The ruse was simple, and played out as follows:
1. Place a collect (reverse charges) call to your family back home via the operator
2. When the operator asks for a name, you tell them you’re called “Alice Oakey”
3. When someone answers the phone, the operator says “I’ve got a collect call for you from Alice Oakey. Will you accept the charges?”
4. The hapless family member says no.
5. The operator disconnects the call, but by this point – for free – your family knows Alice Oakey…or to put it another way, “All is OK” (A friend subsequently invented another version which involved the name “Amy Fine” and a male friend later created an alter ego of “Noel Probbs”)

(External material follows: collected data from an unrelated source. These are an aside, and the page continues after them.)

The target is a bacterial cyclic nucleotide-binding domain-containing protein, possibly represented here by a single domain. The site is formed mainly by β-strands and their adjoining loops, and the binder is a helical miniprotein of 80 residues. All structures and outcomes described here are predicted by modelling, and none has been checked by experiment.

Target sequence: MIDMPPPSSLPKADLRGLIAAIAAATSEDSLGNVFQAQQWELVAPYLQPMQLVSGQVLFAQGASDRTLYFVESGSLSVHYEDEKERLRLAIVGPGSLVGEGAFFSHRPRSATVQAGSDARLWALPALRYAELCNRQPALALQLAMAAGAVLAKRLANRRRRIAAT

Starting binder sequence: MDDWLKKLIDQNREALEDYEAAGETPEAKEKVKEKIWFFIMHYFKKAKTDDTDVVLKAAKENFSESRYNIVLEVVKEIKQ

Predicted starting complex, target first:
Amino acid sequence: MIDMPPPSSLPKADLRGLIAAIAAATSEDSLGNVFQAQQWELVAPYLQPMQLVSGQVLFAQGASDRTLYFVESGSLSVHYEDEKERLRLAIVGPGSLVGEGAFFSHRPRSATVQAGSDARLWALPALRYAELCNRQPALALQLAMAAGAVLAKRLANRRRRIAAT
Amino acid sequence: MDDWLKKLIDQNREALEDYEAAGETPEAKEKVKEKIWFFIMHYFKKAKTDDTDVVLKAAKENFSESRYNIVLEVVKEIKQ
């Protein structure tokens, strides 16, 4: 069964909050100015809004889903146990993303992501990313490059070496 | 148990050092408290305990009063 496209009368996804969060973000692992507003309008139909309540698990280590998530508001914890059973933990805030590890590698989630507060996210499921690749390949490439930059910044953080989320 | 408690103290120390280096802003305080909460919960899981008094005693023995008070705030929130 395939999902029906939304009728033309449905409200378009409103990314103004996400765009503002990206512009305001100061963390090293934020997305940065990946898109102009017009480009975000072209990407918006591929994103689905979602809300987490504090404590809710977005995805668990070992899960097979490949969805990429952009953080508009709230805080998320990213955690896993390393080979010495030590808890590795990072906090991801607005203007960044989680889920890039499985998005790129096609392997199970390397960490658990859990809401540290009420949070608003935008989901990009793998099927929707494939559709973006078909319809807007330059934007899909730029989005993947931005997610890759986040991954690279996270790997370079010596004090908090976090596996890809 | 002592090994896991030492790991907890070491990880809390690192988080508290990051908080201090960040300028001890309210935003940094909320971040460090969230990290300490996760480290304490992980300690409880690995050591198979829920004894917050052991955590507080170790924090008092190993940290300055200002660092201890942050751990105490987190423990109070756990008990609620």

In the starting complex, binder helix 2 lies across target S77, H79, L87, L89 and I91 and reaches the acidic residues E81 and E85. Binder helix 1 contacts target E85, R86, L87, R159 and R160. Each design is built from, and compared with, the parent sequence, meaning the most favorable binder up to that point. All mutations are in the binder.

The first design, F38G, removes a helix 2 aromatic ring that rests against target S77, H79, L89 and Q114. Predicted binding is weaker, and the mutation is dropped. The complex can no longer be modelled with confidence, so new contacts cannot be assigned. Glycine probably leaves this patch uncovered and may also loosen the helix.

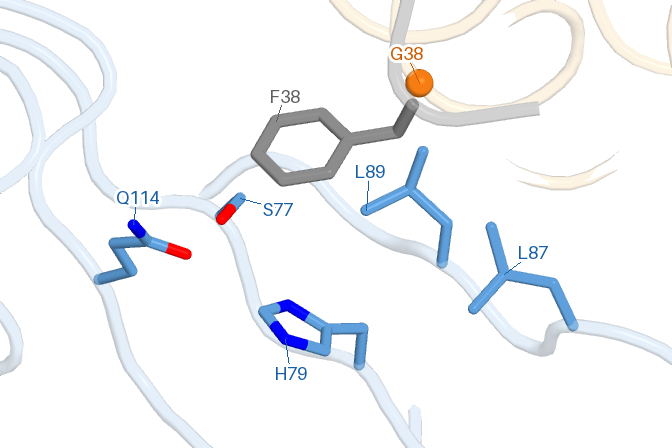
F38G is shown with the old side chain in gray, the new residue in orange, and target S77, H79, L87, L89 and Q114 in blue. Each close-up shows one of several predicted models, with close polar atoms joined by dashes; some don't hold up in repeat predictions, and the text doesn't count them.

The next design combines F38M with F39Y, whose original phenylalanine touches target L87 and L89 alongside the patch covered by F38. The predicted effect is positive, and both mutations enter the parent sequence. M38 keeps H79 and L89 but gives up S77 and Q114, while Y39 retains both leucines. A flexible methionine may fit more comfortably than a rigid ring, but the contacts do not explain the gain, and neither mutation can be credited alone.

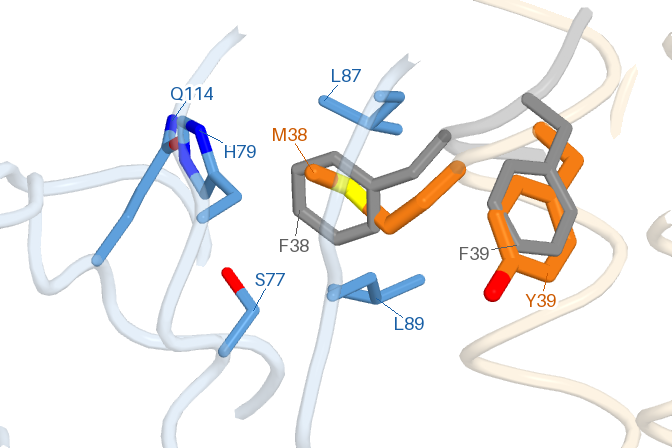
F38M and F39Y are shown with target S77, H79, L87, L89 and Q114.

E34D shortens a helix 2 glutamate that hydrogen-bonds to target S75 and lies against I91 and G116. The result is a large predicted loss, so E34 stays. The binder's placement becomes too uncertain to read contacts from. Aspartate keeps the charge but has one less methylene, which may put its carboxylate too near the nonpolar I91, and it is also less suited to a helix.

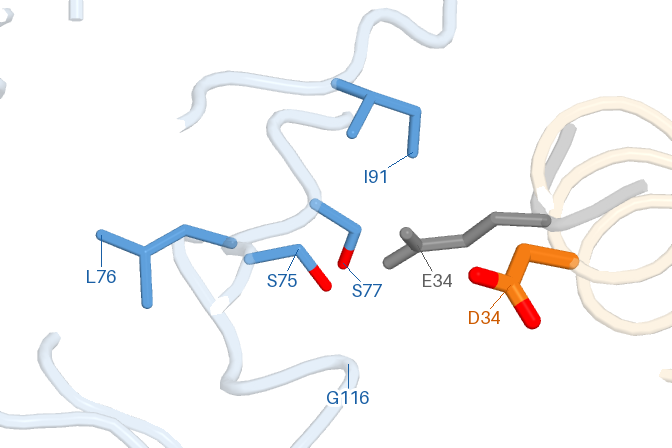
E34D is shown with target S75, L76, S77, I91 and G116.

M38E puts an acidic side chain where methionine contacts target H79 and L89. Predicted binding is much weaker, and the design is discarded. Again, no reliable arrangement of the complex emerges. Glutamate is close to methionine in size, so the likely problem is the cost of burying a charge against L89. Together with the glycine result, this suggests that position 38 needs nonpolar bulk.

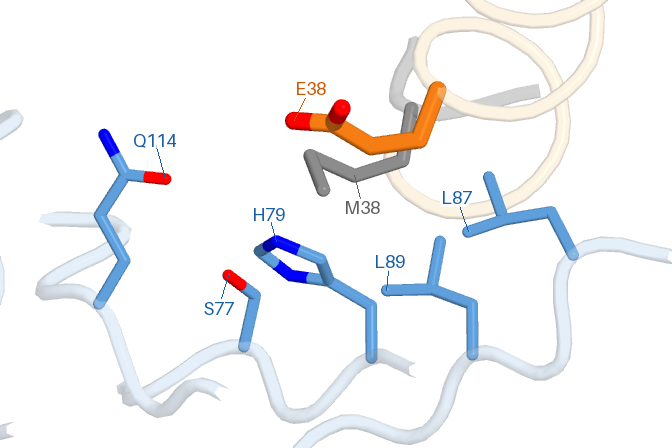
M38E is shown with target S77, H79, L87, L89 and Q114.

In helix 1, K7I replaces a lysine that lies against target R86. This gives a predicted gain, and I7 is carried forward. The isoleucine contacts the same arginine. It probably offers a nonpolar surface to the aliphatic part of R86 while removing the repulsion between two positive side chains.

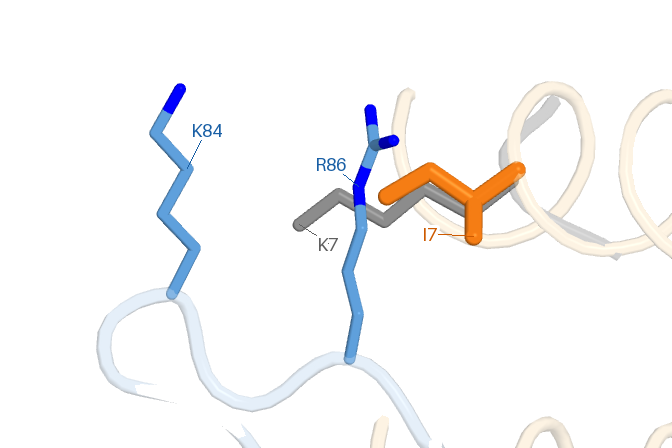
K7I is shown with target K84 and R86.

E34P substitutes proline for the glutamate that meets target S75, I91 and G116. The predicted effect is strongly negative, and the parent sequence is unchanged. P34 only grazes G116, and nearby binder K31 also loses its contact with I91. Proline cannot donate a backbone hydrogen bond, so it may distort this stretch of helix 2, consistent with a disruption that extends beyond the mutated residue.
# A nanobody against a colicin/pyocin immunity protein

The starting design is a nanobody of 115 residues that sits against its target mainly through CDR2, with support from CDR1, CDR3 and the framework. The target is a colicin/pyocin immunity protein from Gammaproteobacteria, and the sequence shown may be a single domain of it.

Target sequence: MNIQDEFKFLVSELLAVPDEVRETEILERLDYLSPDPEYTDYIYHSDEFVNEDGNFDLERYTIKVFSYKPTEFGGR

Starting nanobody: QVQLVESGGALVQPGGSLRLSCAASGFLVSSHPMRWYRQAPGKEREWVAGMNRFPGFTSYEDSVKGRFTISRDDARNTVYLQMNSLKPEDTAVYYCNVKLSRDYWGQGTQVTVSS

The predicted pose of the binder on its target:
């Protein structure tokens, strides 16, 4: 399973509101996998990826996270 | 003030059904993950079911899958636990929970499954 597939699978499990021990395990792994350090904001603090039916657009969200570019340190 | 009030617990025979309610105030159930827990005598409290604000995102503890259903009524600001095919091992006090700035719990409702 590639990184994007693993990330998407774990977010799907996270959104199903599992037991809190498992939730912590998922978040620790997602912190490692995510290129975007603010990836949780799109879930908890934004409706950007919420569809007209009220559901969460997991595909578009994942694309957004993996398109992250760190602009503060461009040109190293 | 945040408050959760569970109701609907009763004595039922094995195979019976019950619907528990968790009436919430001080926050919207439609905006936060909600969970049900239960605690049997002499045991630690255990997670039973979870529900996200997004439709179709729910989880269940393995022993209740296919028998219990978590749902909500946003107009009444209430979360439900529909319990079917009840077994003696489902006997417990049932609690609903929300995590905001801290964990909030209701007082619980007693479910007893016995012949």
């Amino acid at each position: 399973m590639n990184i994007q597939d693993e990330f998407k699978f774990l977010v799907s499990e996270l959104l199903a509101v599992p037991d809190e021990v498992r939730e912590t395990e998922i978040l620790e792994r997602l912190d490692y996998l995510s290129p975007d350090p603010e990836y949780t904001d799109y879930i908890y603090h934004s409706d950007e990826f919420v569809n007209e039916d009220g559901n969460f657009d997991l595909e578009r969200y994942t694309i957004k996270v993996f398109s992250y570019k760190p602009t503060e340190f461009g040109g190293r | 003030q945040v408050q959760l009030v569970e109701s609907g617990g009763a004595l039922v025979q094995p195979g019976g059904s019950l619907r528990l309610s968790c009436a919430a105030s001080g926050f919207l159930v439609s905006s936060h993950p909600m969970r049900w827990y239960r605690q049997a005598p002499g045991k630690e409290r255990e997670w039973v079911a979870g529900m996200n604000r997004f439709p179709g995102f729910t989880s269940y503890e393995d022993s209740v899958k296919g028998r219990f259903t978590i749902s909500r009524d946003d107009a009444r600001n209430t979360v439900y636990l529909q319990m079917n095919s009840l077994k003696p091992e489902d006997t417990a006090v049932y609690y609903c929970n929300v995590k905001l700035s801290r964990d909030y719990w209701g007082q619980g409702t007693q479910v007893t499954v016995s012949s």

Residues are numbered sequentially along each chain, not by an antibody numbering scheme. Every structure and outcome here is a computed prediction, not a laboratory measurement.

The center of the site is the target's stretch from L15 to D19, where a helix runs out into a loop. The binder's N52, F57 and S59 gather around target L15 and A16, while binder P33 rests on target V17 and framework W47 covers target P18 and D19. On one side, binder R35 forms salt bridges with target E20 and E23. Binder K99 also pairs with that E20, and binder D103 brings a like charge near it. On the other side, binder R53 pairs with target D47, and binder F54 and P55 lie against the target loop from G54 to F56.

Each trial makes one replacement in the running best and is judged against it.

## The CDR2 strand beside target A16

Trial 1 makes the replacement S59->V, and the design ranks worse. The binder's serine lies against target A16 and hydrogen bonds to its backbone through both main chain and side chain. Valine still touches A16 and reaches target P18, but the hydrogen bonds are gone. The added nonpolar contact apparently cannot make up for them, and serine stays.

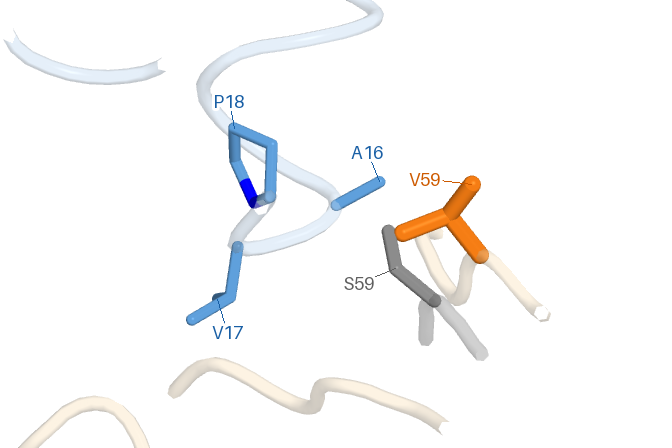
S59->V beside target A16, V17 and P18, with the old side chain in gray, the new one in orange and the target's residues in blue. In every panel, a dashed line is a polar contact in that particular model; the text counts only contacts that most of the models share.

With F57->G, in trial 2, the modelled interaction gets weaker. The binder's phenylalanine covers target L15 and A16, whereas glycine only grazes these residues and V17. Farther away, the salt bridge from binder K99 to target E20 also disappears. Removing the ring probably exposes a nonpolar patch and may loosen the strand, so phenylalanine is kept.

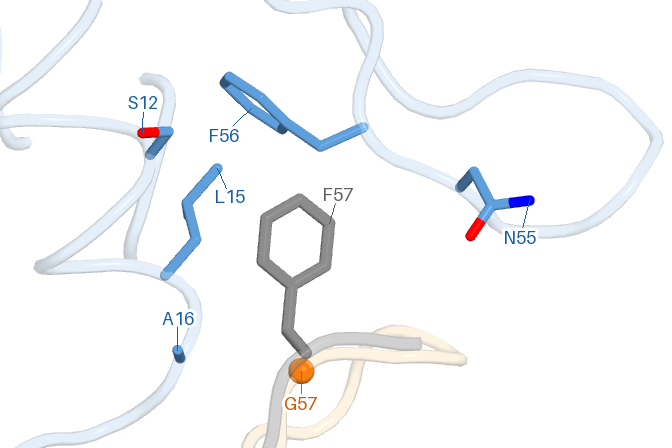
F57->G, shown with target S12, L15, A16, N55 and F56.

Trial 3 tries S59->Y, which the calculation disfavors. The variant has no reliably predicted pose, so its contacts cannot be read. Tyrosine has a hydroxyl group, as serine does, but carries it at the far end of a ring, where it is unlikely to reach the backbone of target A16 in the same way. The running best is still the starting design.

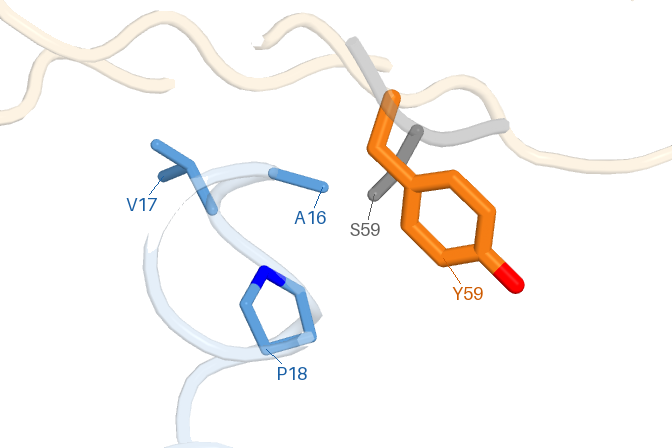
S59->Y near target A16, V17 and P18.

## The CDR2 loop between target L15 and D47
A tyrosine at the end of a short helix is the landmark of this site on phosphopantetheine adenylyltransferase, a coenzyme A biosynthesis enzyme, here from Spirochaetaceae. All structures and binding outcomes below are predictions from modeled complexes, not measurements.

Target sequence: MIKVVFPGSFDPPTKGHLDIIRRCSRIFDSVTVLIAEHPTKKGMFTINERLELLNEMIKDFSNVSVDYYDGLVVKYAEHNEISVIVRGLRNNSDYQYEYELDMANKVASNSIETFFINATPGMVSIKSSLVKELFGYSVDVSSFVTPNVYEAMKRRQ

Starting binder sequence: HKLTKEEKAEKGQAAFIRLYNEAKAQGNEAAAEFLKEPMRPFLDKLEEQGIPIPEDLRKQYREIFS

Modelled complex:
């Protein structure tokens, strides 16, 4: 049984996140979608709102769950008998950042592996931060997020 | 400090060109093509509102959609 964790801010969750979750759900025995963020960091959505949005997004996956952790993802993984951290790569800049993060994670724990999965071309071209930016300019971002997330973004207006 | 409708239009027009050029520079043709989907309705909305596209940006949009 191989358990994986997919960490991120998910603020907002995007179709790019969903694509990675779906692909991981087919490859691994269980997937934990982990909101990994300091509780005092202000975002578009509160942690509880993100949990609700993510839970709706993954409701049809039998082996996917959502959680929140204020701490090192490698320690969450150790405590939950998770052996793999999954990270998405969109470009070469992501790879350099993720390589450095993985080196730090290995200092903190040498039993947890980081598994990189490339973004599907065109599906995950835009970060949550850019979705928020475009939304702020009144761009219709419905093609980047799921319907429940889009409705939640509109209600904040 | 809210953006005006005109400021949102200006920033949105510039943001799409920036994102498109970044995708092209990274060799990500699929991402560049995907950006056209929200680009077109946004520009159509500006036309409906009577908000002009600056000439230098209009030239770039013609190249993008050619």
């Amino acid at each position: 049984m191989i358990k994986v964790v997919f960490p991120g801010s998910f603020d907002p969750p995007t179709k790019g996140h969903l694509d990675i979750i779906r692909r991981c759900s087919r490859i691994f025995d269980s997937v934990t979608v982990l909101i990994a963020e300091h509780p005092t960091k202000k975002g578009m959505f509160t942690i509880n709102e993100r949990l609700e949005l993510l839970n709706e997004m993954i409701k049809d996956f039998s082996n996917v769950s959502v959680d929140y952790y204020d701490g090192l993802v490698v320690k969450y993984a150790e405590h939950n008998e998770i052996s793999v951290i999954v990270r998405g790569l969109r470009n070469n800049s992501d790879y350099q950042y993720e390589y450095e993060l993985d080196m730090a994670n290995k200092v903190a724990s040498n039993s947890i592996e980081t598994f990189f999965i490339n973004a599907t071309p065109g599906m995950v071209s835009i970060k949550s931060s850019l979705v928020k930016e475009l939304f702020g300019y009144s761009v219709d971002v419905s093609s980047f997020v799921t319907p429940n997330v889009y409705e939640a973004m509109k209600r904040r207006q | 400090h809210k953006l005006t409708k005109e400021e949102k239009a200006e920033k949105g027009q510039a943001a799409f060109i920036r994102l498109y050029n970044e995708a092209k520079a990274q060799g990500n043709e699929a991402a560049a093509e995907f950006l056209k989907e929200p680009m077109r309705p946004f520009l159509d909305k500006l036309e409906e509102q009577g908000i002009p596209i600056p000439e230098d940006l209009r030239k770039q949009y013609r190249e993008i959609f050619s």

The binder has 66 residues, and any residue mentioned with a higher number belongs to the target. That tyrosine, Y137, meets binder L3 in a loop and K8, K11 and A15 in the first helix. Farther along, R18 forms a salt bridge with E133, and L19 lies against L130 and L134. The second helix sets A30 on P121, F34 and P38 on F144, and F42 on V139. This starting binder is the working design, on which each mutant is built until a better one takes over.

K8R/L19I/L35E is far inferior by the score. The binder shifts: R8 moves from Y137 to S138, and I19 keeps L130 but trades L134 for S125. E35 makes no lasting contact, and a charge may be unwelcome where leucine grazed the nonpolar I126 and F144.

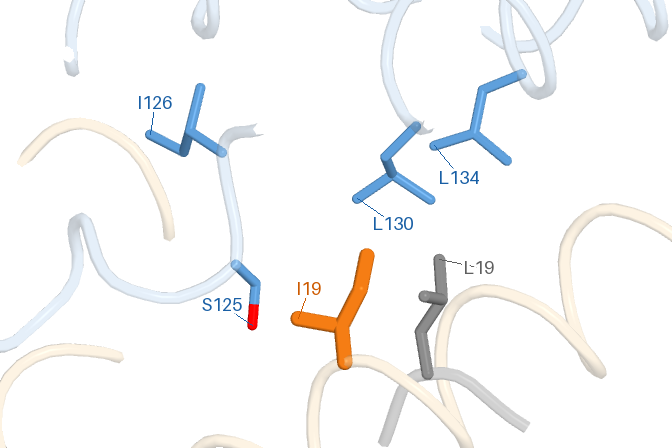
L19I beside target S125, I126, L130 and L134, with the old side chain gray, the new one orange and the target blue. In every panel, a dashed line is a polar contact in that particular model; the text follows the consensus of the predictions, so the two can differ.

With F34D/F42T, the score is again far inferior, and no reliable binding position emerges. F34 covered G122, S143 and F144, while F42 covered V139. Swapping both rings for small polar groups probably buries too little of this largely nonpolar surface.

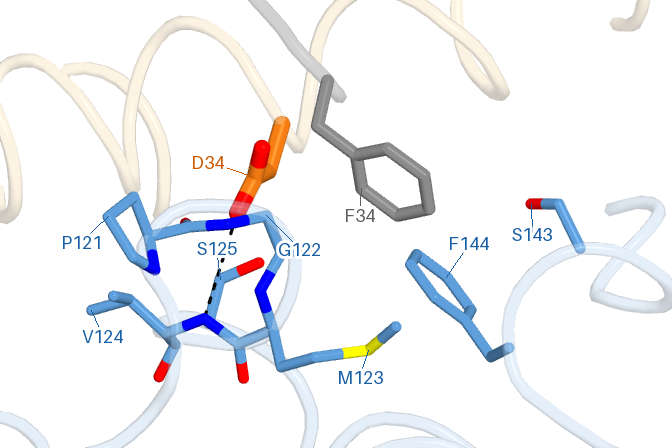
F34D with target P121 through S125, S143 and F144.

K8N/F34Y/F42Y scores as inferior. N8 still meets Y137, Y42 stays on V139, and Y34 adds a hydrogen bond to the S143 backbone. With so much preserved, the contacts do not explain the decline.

This means that if you ever had to place a call that needed a response, or you were in trouble or anything, you could give your real name and your family would know to accept the charges. But at all other times, the message would get through, without cost.
I’ve no idea whether this still works, or if they’ve changed the way that collect calls are placed. But at the time, it was rather handy for periodic messageless checking in.
5 thoughts on “Missed calls and a travel tip”
when i was a kid, my mum was a supply teacher, and she would often get calls at 8am when we were about to leave for school. family members used to call, let it ring twice, hang up, then call back if they wanted a reply. it’s still code for ‘honestly, pick up the phone’ in our family to this day.
interesting to see how these things evolve.
My family call them ‘drop calls’ – i.e. “I’ll drop-call you when I’m near” or when I was a particularly broke student, I’d drop call my parents if I wanted to talk to them and they’d call me back. (we’re south african but 90% of our mobile usage has been in the UK.)
In Portugal we say “dar um toque”, which just means “give a ring”. But one of the main networks has also started a service called “Kolmi” (for “Call me”) a couple of years ago, which sends out a text to any number on that network, saying number X asks them to call back and which is completely free of charge (therefore also working if you don’t have any credit at all). I miss those!
We still use three rings to let my non-mobile owning grandmother know that we’re home. The rest of us use texts these days but you feel you have to say something, however inane, about the day/event/journey that way and I miss the mindlessness of the three rings.
When my sister was at boarding school (late 1980s/early 1990s) she was able to dial home from a payphone without entering any coins and get about 1/4s of speech in (shouting “call back”) before getting cut off.